With that bit of knowledge, Jobin and Arthur collaborated with UNC colleague Jonathan Hansen, who deleted the PKS gene factory in E. coli so the bacteria couldn’t produce colibactin. Then the researchers added the strain of E. coli to mice. When Arthur studied the mice, she found some precancerous cells in their colons—“some very early signs of something that looked off,” she says. “But we didn’t see huge tumors like we saw in the PKS mice.”

The odd thing is that all the mice—with or without PKS—had the same amount of inflammation, but the mice with PKS had more DNA damage, further evidence that the bacteria—not inflammation—were driving the cancer.

“We have a proof of principle that inflammation may not be sufficient to promote colon cancer,” says Jobin, whose team published its findings in the journal Science. Gut microbes have the ability to damage DNA and promote cancer.

Yet, genetically altered mice are far from being human.

“In animal models we control for everything,” Jobin says. “In humans, there are other factors. But if a person has continuous episodes of stress, poor diet, or inflammation—if microbes gain access to the gut lining because the mucosal layer is changed, and you have too many of these E. coli, then the E. coli could be another contributing factor for colon cancer.”

In fact, Jobin’s team found that patients with colon cancer have a higher prevalence of E. coli that contain the PKS gene factory than do people without colon cancer.

If these bad bugs could trigger cancer, then Jobin and Arthur wondered whether good bugs could prevent it.

The probiotics in yogurt and pills don’t naturally occur in your gut in high density. They don’t colonize, which is why some people take probiotics daily. Some studies have shown that probiotics can help alleviate gastrointestinal problems in people. And prebiotics—fibrous foods such as onions, garlic, and leeks—can promote beneficial bacteria that naturally occur in our digestive tracts. Several animal studies have shown that probiotics given to healthy mice prevent inflammation. But Arthur wanted to know if probiotics could reverse inflammation and whether that would prevent cancer.

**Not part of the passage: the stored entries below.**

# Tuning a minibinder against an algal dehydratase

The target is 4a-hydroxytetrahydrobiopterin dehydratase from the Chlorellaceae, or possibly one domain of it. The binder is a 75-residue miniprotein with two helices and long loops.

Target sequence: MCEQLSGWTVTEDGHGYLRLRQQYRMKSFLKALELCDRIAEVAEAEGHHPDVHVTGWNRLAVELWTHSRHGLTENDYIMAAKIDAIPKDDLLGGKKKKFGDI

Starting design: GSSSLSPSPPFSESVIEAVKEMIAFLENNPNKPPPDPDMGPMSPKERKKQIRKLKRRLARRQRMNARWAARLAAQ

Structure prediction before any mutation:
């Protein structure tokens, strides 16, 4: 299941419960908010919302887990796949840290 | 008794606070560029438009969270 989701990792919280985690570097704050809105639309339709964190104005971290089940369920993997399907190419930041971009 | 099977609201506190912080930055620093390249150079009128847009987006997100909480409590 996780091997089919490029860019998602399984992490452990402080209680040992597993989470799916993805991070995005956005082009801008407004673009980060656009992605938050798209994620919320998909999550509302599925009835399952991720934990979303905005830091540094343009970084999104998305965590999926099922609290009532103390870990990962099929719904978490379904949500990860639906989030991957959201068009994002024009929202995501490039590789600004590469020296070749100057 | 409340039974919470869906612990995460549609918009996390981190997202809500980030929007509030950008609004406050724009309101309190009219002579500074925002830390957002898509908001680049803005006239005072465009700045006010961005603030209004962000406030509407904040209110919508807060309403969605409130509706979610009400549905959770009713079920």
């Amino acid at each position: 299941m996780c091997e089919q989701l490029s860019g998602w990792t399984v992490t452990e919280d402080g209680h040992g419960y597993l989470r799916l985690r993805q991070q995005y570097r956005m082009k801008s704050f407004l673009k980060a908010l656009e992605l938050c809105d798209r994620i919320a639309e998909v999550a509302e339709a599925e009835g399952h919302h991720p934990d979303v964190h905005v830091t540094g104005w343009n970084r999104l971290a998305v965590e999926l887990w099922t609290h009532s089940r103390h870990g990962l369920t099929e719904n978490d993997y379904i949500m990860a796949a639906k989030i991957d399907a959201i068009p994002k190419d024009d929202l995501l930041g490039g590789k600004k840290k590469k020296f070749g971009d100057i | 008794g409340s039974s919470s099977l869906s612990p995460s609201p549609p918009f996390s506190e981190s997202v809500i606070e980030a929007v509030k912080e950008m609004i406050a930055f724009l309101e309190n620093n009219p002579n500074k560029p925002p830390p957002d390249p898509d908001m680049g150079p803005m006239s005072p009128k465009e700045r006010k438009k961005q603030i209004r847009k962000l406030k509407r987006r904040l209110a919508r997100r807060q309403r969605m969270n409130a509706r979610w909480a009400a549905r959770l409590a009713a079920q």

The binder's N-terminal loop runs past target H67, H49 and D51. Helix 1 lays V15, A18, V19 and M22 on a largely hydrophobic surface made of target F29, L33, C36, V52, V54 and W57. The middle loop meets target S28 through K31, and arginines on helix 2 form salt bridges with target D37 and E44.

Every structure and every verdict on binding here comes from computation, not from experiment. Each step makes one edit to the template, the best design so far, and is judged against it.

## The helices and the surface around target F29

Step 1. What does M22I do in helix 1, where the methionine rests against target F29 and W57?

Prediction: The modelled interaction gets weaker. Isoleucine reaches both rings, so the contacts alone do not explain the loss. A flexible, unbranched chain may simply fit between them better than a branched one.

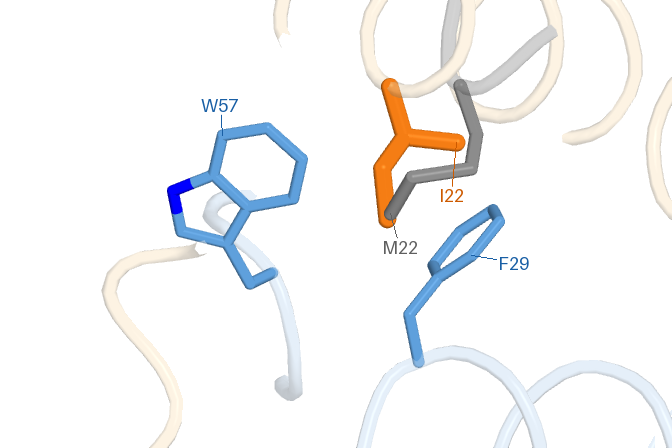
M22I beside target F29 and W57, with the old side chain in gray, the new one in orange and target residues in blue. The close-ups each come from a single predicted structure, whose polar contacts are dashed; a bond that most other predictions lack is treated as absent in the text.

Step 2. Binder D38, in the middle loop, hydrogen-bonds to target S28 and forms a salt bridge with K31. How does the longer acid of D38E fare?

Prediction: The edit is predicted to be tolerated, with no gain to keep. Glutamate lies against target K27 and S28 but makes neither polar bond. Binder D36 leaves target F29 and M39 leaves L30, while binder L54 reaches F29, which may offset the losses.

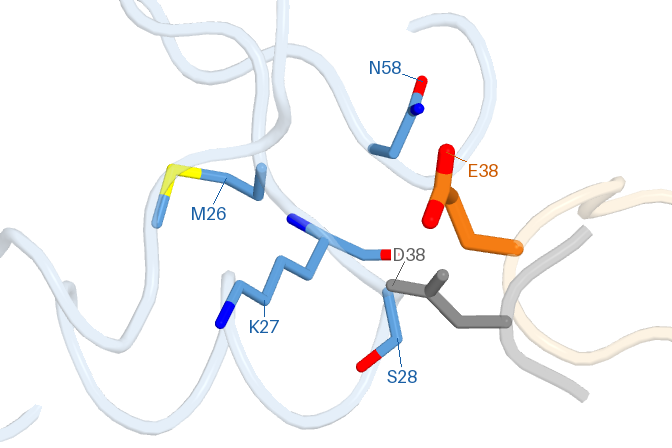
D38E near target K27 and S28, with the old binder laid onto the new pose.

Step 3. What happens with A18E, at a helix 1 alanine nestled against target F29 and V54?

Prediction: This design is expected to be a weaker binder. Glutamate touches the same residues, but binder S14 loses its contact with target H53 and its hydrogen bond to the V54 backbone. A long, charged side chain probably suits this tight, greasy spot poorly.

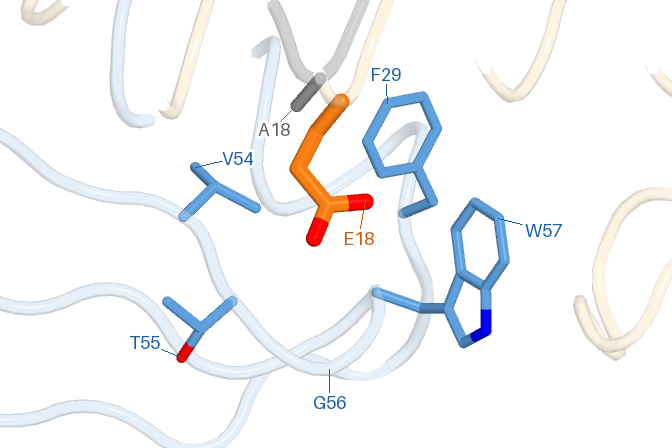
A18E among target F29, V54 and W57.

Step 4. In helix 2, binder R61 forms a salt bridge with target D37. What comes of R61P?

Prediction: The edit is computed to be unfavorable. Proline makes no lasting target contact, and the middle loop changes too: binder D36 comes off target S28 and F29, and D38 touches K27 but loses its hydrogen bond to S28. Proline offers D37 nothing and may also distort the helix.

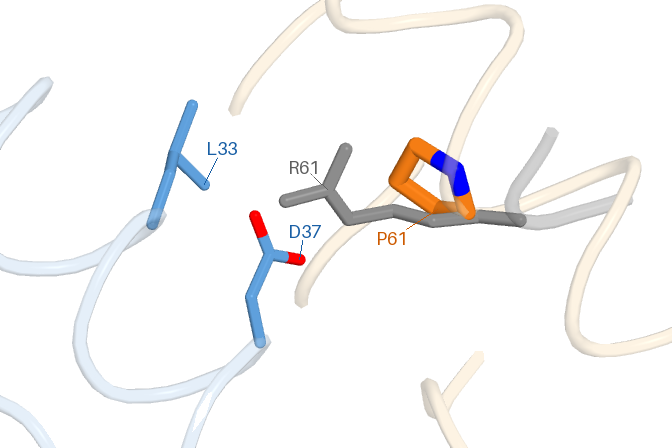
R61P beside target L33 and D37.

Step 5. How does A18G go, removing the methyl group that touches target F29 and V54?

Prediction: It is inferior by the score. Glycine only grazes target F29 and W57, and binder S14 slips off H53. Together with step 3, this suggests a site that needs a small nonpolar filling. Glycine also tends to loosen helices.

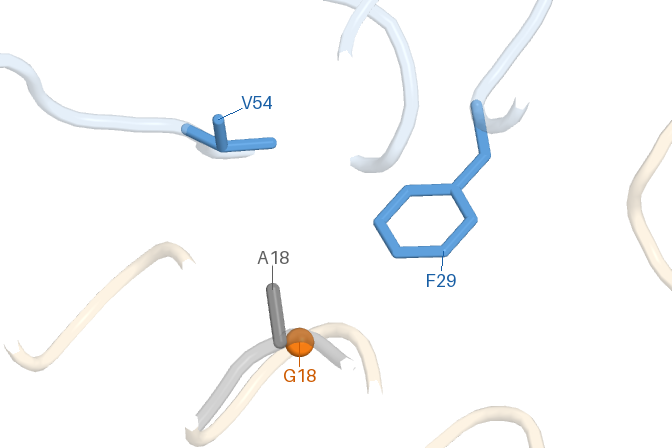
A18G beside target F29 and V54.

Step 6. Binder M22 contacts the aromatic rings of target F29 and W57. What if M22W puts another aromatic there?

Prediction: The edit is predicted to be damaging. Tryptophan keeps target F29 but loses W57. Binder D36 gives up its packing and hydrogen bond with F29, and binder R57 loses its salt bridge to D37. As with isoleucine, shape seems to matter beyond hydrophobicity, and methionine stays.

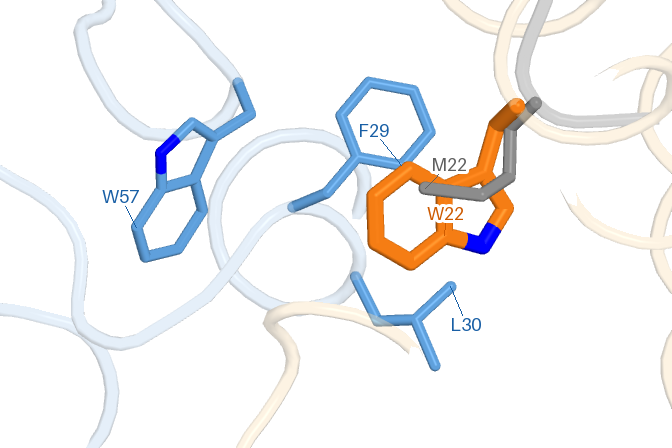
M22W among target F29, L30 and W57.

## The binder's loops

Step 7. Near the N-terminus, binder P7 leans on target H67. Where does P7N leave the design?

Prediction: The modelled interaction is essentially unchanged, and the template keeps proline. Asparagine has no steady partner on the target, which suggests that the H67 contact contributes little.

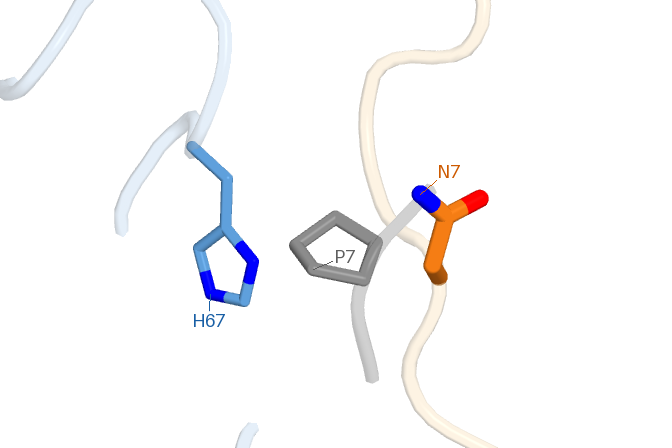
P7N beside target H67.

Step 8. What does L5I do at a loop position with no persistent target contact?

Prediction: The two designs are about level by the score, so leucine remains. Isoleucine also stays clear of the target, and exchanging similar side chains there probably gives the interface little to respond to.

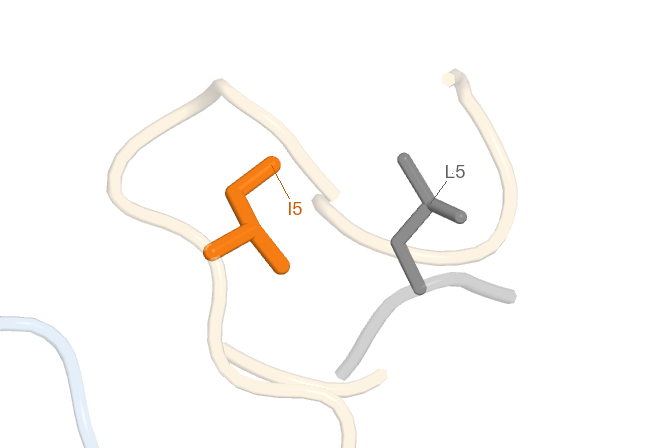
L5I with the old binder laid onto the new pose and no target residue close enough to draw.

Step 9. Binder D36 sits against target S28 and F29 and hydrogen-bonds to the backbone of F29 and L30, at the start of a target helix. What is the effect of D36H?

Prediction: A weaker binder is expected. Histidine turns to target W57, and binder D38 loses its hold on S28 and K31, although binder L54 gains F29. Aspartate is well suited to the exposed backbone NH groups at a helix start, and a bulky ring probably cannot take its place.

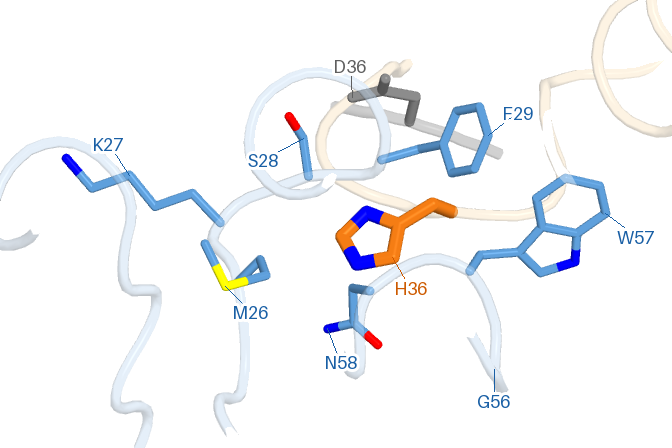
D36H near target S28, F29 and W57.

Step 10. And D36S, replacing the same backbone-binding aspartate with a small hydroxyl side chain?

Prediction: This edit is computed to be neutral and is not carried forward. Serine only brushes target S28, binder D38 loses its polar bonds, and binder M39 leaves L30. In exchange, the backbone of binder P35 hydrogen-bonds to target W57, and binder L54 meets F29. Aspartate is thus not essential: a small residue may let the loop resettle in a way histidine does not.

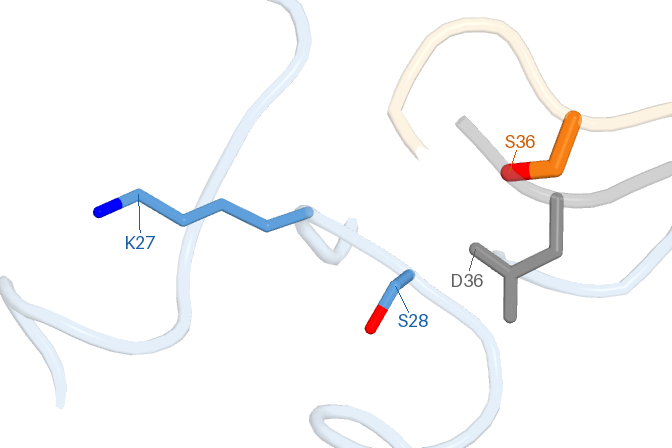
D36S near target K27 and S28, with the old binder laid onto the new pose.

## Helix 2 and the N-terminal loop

She set up a study that used mice genetically designed to develop colitis. At the first sign of inflammation, she fed them common probiotics. But something surprising happened: the probiotic mice developed cancerous tumors much earlier than the control group did.

“I was stunned,” Jobin says. “I thought the probiotics might offer a minimal benefit.”

Still, Jobin and Arthur are careful not to say that probiotics caused cancer.

“We think they changed the composition of the microbiota in the mice,” Arthur says. And that change ramped up cancer development.

But most of those genetically altered mice were going to form tumors anyway. The vast majority of people with colitis won’t get colon tumors. Still, altering a patient’s microbiota might have unforeseen consequences.

How do probiotics alter the gut? And how can we maximize the benefit and minimize the detriment?

Click to read photo caption. Photo by Donn Young

Jobin says it might have to do with when you take probiotics. If you have mild digestive issues, probiotics might keep “bad” bacteria in check and that in turn could help alleviate symptoms. But once a person has a gastrointestinal disease that has triggered a strong immune response, probiotics may no longer provide a benefit and might fuel an already existing bacterial problem in the patient’s gut.

Those “maybes” and “mights” aren’t very scientific. What do those “good” bacteria” actually do once inside our bellies?

“We don’t know,” Jobin says. “We need to learn a lot more about probiotics and the microbiota.”



Christian Jobin is an associate professor in the Departments of Pharmacology, Medicine, and Microbiology and Immunology in the School of Medicine. Janelle Arthur is a postdoctoral fellow in Jobin’s lab. They and contributing colleagues received funding from several sources, including the National Institutes of Health, the American Institute for Cancer Research, and UNC’s University Cancer Research Fund.